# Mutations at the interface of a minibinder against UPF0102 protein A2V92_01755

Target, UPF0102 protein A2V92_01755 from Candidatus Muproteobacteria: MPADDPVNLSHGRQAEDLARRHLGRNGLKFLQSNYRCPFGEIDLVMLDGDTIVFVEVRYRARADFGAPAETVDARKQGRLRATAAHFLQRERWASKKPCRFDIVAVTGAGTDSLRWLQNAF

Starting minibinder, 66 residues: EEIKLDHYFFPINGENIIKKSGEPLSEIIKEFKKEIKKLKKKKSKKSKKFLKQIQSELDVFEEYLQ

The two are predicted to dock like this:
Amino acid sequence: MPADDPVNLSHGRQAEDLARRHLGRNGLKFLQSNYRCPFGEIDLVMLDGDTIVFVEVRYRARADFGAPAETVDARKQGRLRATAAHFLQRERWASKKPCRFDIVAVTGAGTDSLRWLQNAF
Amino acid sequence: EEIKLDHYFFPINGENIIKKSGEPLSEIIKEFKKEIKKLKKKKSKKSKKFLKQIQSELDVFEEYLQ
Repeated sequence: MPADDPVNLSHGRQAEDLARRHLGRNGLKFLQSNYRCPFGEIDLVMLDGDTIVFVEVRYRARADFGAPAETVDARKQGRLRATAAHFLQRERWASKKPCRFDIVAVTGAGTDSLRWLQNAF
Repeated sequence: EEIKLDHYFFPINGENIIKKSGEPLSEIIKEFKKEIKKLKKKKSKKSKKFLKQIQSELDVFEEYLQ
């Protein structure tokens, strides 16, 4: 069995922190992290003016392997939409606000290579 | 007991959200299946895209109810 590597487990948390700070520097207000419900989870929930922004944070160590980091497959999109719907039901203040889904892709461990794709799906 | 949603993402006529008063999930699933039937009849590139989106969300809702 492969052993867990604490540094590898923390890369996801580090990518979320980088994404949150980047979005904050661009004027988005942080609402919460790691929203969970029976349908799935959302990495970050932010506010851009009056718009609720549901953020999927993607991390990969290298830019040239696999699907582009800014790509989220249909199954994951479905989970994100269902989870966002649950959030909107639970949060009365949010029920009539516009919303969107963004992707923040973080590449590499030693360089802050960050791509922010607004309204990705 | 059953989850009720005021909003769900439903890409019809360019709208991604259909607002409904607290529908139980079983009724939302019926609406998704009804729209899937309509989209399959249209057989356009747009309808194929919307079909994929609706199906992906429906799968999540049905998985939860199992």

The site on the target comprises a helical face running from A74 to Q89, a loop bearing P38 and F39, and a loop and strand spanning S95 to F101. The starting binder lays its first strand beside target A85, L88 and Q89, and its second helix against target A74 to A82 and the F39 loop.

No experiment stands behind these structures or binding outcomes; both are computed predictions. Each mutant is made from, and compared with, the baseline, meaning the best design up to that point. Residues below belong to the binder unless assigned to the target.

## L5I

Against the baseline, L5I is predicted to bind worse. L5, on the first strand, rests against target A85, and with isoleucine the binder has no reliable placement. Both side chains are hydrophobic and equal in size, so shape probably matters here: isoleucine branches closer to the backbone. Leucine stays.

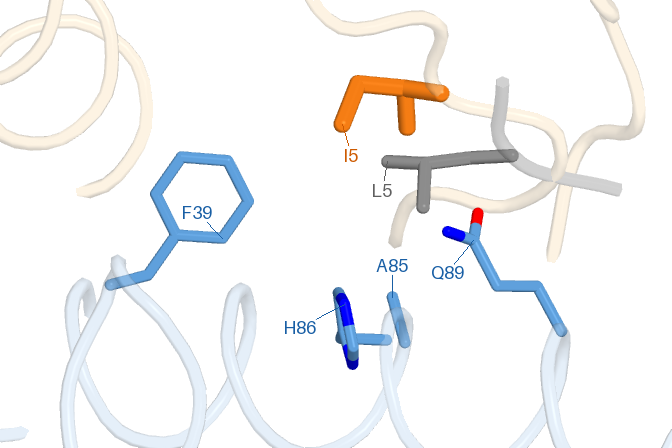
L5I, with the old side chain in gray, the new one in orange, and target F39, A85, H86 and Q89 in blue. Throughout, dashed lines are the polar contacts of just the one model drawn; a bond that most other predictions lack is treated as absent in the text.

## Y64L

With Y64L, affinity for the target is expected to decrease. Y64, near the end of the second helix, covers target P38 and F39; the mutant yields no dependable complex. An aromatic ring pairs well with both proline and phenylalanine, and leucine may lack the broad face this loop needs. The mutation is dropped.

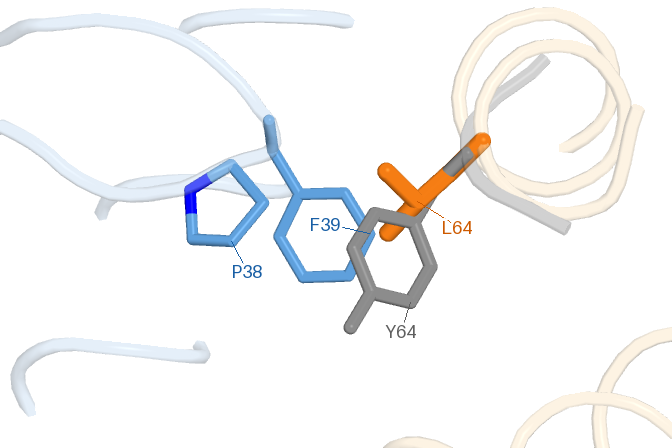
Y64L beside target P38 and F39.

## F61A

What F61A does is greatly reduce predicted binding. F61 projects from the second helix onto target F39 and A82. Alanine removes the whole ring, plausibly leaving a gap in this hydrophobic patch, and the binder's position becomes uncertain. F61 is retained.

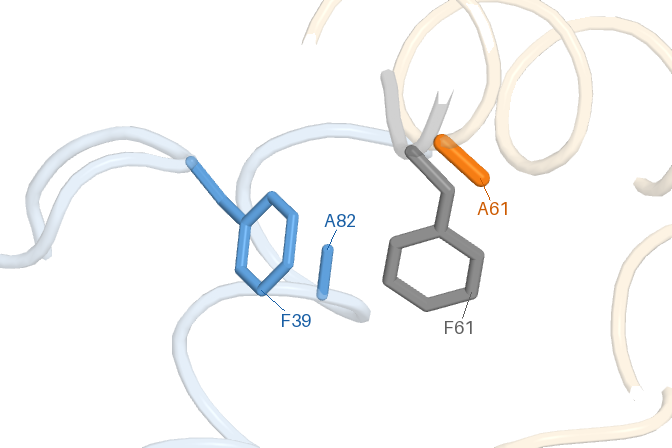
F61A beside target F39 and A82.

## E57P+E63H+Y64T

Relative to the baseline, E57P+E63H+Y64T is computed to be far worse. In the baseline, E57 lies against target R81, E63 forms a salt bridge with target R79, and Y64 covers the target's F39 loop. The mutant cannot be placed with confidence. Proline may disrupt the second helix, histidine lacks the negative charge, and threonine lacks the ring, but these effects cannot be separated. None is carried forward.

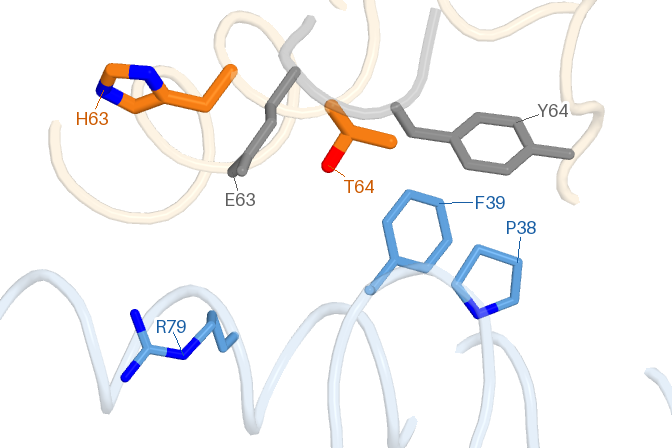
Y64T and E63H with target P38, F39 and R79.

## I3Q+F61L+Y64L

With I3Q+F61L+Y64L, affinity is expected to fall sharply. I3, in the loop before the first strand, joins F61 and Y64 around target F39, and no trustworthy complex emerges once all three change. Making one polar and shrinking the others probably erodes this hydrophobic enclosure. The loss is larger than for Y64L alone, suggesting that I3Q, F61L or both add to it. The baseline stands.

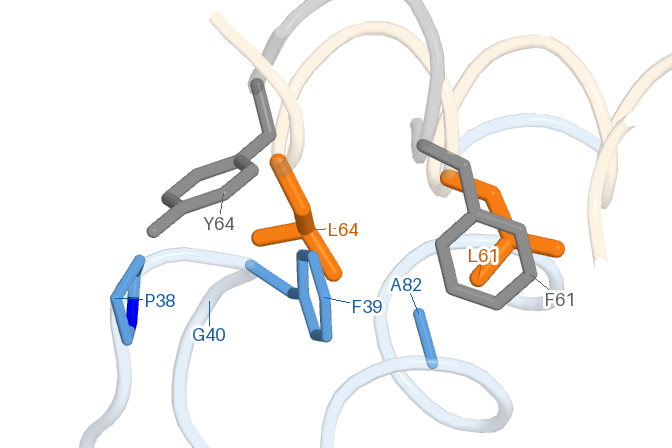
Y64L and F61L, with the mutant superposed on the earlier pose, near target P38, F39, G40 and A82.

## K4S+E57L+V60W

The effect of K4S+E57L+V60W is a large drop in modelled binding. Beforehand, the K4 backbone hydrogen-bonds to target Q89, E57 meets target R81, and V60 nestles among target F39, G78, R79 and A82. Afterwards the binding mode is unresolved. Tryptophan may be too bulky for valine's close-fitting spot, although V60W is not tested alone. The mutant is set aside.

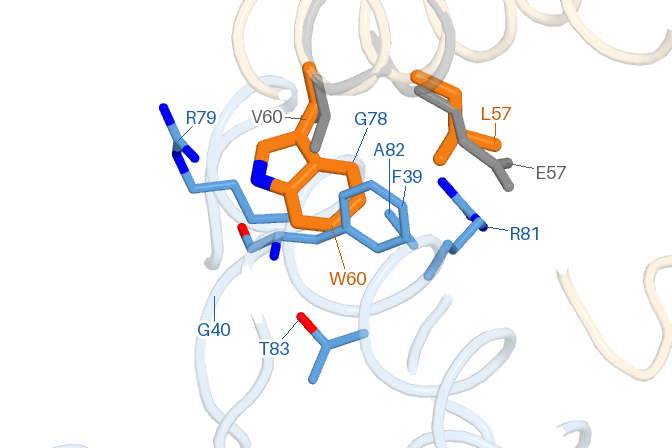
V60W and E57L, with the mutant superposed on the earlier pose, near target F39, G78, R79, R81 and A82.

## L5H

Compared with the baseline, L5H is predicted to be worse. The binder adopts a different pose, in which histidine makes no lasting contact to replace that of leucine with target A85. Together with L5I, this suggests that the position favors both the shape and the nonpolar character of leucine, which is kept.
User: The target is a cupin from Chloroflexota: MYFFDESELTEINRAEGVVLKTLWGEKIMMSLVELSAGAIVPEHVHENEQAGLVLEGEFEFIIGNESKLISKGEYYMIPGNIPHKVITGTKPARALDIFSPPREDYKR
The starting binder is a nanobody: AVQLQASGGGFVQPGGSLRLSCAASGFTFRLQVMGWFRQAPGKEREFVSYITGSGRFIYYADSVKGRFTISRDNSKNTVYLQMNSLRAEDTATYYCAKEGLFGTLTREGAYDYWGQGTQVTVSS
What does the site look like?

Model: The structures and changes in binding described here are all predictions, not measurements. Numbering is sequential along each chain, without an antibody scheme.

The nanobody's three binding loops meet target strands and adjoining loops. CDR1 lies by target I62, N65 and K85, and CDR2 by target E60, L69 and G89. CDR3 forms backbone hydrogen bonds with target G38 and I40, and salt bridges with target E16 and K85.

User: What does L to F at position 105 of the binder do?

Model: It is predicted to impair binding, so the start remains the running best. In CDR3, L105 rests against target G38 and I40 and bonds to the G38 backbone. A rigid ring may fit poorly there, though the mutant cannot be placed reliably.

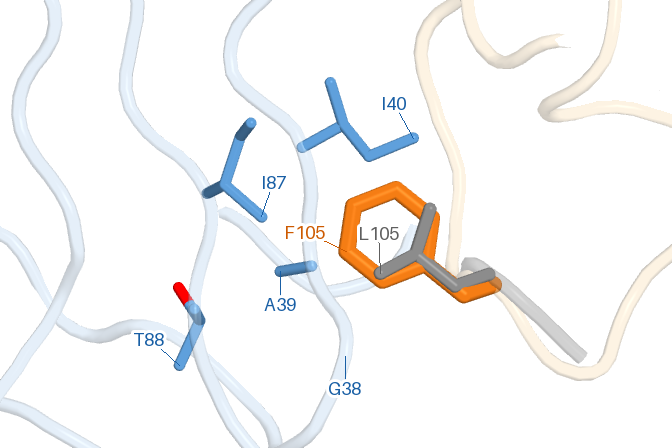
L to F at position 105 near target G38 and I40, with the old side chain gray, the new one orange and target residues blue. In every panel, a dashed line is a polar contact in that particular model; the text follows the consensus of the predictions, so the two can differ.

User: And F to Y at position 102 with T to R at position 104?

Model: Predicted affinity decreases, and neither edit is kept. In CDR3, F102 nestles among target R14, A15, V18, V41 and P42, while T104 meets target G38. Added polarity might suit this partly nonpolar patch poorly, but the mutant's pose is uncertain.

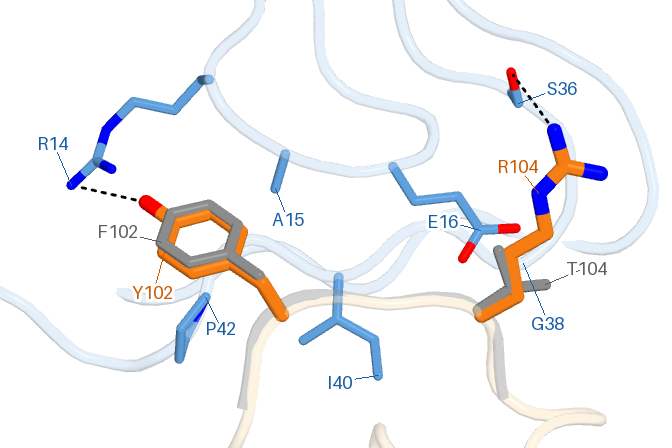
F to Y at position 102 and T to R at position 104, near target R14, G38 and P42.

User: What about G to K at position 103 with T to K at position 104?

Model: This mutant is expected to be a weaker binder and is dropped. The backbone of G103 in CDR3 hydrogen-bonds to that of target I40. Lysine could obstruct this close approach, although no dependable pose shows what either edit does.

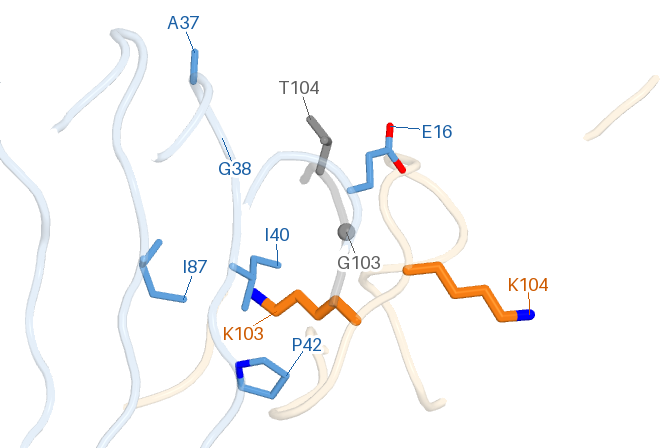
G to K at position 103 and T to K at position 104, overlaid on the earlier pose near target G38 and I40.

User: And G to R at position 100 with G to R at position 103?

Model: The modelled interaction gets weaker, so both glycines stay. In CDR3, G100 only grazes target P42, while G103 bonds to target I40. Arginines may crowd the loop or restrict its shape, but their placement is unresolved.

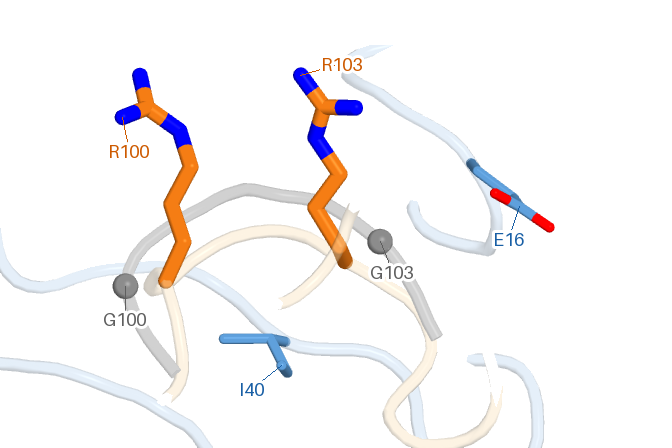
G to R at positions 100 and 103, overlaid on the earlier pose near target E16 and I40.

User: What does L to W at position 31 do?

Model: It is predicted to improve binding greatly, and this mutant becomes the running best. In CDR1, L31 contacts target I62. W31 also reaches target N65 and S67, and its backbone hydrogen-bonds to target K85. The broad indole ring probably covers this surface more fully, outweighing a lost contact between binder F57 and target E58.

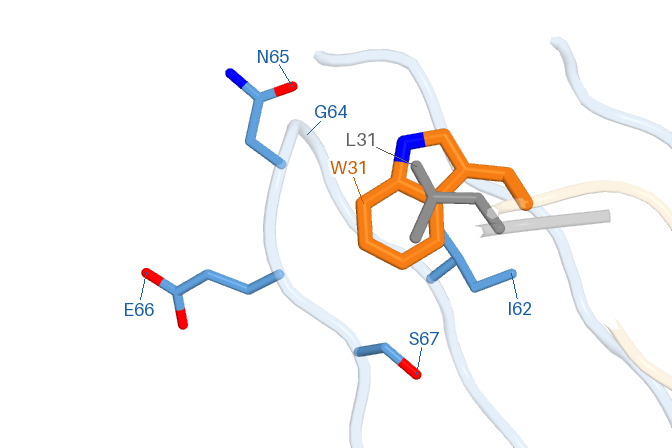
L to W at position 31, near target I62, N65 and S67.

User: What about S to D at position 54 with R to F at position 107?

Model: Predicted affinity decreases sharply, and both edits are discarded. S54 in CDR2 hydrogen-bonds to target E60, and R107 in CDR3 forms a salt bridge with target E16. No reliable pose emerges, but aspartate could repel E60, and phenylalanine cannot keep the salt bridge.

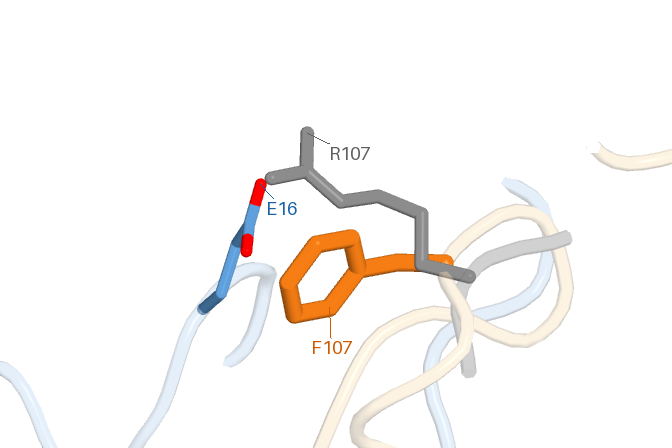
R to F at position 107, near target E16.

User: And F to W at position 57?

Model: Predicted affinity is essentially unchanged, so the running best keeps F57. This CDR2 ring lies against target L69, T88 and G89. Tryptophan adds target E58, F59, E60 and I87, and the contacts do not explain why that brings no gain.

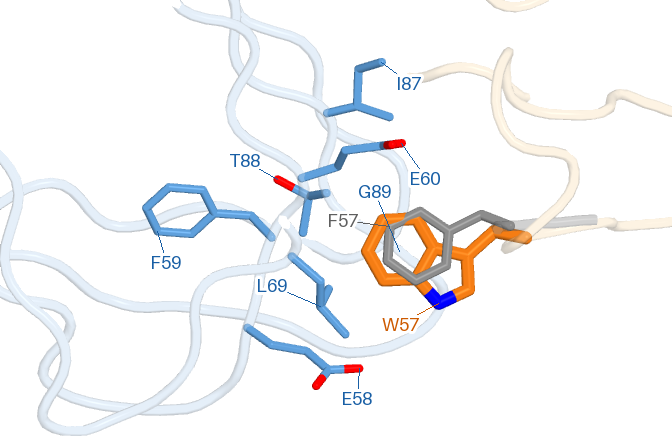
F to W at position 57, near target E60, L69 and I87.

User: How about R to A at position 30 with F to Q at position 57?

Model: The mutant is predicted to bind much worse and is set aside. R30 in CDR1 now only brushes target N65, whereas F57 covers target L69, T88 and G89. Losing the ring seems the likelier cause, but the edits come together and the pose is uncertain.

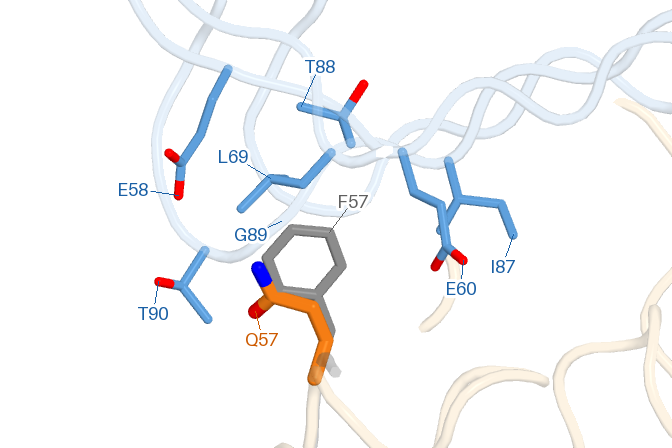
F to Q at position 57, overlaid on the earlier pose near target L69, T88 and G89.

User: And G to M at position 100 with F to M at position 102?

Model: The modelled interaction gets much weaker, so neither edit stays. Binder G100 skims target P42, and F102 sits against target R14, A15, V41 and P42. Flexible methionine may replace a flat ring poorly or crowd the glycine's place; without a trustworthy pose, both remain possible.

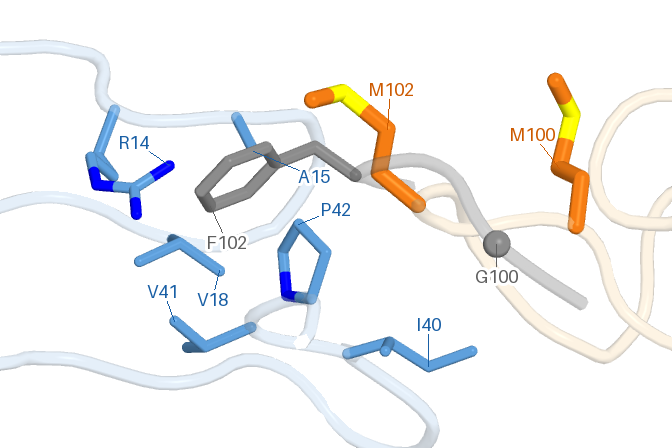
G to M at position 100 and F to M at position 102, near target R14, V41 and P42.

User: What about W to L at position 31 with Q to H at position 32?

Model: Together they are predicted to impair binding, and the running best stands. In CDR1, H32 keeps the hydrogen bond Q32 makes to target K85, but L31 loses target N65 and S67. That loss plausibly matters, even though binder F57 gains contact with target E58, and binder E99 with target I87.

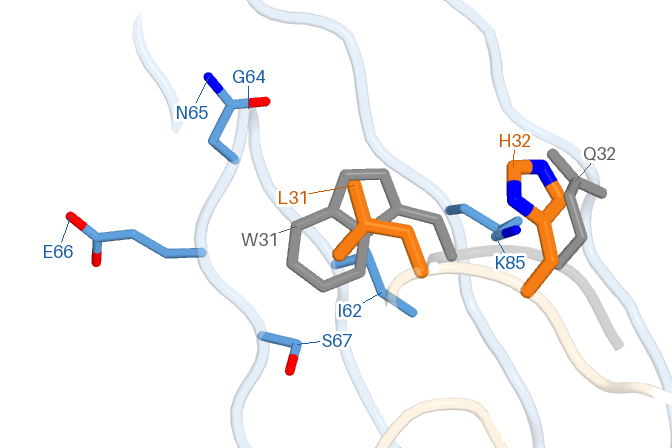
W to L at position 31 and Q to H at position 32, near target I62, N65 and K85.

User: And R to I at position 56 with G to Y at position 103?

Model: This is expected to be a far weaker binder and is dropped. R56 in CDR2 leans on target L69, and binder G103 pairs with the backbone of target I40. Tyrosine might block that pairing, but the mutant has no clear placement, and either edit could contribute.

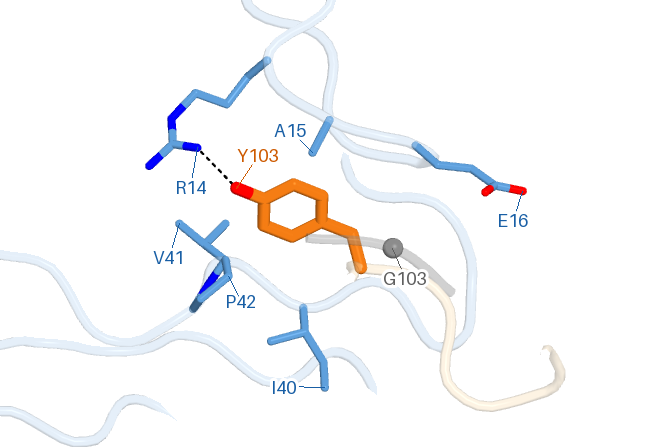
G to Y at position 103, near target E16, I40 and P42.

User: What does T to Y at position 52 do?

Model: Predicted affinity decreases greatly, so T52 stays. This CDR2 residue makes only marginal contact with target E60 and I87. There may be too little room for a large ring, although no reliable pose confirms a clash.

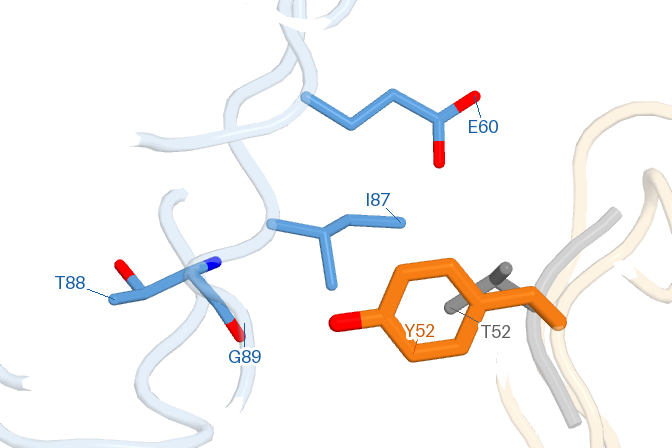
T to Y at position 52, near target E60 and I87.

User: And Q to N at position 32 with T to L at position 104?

WHAT YOU WILL DO.
Include the first line, the line containing "structure tokens, strides", and every line between them, copied exactly from the material above; output no other line.

SOLVED PROBLEM.
# Mutations at the interface of a minibinder against UPF0102 protein A2V92_01755

Target, UPF0102 protein A2V92_01755 from Candidatus Muproteobacteria: MPADDPVNLSHGRQAEDLARRHLGRNGLKFLQSNYRCPFGEIDLVMLDGDTIVFVEVRYRARADFGAPAETVDARKQGRLRATAAHFLQRERWASKKPCRFDIVAVTGAGTDSLRWLQNAF

Starting minibinder, 66 residues: EEIKLDHYFFPINGENIIKKSGEPLSEIIKEFKKEIKKLKKKKSKKSKKFLKQIQSELDVFEEYLQ

The two are predicted to dock like this:
Amino acid sequence: MPADDPVNLSHGRQAEDLARRHLGRNGLKFLQSNYRCPFGEIDLVMLDGDTIVFVEVRYRARADFGAPAETVDARKQGRLRATAAHFLQRERWASKKPCRFDIVAVTGAGTDSLRWLQNAF
Amino acid sequence: EEIKLDHYFFPINGENIIKKSGEPLSEIIKEFKKEIKKLKKKKSKKSKKFLKQIQSELDVFEEYLQ
Repeated sequence: MPADDPVNLSHGRQAEDLARRHLGRNGLKFLQSNYRCPFGEIDLVMLDGDTIVFVEVRYRARADFGAPAETVDARKQGRLRATAAHFLQRERWASKKPCRFDIVAVTGAGTDSLRWLQNAF
Repeated sequence: EEIKLDHYFFPINGENIIKKSGEPLSEIIKEFKKEIKKLKKKKSKKSKKFLKQIQSELDVFEEYLQ
């Protein structure tokens, strides 16, 4: 069995922190992290003016392997939409606000290579 | 007991959200299946895209109810 590597487990948390700070520097207000419900989870929930922004944070160590980091497959999109719907039901203040889904892709461990794709799906 | 949603993402006529008063999930699933039937009849590139989106969300809702 492969052993867990604490540094590898923390890369996801580090990518979320980088994404949150980047979005904050661009004027988005942080609402919460790691929203969970029976349908799935959302990495970050932010506010851009009056718009609720549901953020999927993607991390990969290298830019040239696999699907582009800014790509989220249909199954994951479905989970994100269902989870966002649950959030909107639970949060009365949010029920009539516009919303969107963004992707923040973080590449590499030693360089802050960050791509922010607004309204990705 | 059953989850009720005021909003769900439903890409019809360019709208991604259909607002409904607290529908139980079983009724939302019926609406998704009804729209899937309509989209399959249209057989356009747009309808194929919307079909994929609706199906992906429906799968999540049905998985939860199992």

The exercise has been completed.